Excerpts from a dataset
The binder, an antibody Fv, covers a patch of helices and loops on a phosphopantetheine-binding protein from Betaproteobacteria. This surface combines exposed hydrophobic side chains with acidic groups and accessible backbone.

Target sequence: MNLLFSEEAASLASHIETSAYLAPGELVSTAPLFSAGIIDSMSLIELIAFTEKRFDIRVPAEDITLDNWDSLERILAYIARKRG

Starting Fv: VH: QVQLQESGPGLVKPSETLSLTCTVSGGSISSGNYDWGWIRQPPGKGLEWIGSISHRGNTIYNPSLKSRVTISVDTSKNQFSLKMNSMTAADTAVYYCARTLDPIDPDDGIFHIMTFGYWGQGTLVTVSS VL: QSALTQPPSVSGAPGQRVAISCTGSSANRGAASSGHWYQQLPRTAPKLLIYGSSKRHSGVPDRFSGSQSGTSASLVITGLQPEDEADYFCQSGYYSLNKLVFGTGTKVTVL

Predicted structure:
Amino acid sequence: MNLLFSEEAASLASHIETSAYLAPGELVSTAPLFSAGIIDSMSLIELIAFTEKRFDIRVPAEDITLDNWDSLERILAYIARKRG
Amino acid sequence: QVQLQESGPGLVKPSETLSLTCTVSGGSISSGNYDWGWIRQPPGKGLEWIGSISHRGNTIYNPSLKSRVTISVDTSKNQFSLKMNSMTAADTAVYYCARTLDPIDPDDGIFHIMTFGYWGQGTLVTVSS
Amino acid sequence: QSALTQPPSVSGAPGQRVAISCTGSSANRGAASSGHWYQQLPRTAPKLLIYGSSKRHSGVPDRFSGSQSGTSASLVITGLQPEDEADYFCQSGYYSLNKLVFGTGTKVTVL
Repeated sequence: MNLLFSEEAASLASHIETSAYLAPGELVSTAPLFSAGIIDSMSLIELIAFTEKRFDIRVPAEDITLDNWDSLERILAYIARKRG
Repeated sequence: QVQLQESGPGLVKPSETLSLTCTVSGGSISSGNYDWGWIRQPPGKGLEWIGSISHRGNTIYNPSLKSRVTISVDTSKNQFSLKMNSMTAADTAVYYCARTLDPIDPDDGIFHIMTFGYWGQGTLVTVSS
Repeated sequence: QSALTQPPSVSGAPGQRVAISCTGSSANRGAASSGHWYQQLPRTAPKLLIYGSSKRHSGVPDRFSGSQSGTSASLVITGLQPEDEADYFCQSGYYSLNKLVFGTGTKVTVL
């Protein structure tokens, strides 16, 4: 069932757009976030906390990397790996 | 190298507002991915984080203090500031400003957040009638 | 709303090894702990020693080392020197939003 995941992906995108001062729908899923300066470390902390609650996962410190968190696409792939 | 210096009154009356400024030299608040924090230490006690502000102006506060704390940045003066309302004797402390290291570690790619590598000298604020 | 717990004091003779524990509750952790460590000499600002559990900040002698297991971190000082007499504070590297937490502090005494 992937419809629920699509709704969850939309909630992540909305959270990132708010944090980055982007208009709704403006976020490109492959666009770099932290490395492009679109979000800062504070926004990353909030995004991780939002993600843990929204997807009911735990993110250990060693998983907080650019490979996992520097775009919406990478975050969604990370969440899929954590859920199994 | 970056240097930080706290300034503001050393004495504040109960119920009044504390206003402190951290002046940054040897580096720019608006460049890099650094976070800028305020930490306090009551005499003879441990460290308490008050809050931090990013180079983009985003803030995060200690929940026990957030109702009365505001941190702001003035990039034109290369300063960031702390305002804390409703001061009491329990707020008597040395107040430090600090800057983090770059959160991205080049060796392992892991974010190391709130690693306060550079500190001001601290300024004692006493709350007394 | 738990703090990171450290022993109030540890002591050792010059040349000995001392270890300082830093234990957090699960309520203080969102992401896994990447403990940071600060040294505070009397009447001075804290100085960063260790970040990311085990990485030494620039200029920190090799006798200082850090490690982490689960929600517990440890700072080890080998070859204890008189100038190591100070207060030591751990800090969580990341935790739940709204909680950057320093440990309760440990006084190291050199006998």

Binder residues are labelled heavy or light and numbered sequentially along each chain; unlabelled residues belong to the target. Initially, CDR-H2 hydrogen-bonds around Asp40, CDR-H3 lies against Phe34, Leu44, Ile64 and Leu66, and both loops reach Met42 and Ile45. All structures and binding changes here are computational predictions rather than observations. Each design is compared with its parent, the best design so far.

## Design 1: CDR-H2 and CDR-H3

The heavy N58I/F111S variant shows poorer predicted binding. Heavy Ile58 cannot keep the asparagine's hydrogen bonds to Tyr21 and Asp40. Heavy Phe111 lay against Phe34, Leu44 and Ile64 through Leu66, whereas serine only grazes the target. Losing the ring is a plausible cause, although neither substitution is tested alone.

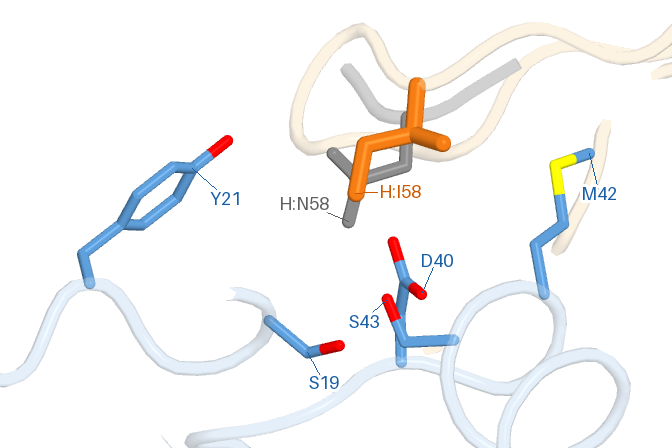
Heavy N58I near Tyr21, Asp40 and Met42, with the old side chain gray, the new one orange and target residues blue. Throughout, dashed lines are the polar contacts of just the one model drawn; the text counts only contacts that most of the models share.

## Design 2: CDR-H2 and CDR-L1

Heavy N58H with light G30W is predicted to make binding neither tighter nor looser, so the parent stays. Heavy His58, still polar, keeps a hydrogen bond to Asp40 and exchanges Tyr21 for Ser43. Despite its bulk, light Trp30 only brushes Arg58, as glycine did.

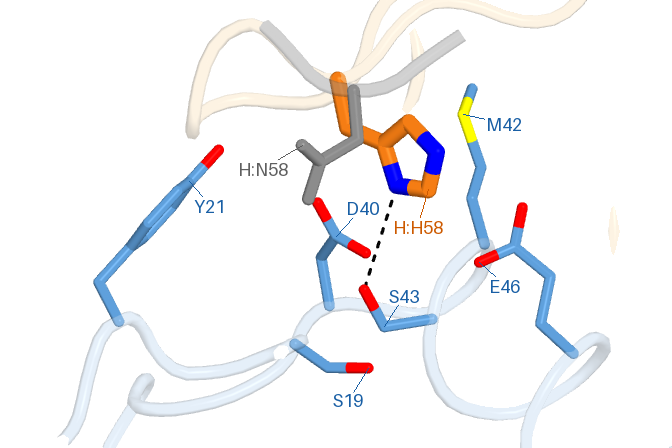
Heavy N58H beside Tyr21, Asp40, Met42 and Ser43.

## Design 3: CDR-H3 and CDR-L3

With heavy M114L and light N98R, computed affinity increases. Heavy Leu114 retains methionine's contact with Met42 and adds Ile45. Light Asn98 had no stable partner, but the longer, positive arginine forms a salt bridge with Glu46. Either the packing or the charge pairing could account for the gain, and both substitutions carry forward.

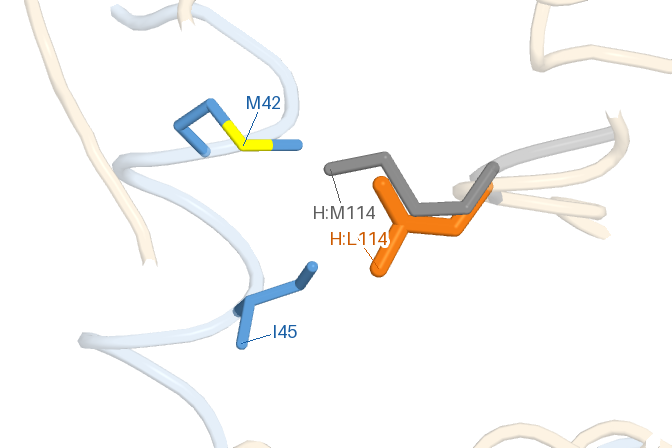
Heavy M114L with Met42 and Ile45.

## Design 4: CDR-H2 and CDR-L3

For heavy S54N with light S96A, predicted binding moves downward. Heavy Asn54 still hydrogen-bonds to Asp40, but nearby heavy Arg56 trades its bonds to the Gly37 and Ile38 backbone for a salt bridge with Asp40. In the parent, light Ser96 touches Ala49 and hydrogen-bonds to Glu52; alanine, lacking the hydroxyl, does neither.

### [TASK]
Your answer should consist of each line of the data above in which the word "Repeated" occurs.

### [SOLUTION FOR THIS PROBLEM]
Repeated sequence: MNLLFSEEAASLASHIETSAYLAPGELVSTAPLFSAGIIDSMSLIELIAFTEKRFDIRVPAEDITLDNWDSLERILAYIARKRG
Repeated sequence: QVQLQESGPGLVKPSETLSLTCTVSGGSISSGNYDWGWIRQPPGKGLEWIGSISHRGNTIYNPSLKSRVTISVDTSKNQFSLKMNSMTAADTAVYYCARTLDPIDPDDGIFHIMTFGYWGQGTLVTVSS
Repeated sequence: QSALTQPPSVSGAPGQRVAISCTGSSANRGAASSGHWYQQLPRTAPKLLIYGSSKRHSGVPDRFSGSQSGTSASLVITGLQPEDEADYFCQSGYYSLNKLVFGTGTKVTVL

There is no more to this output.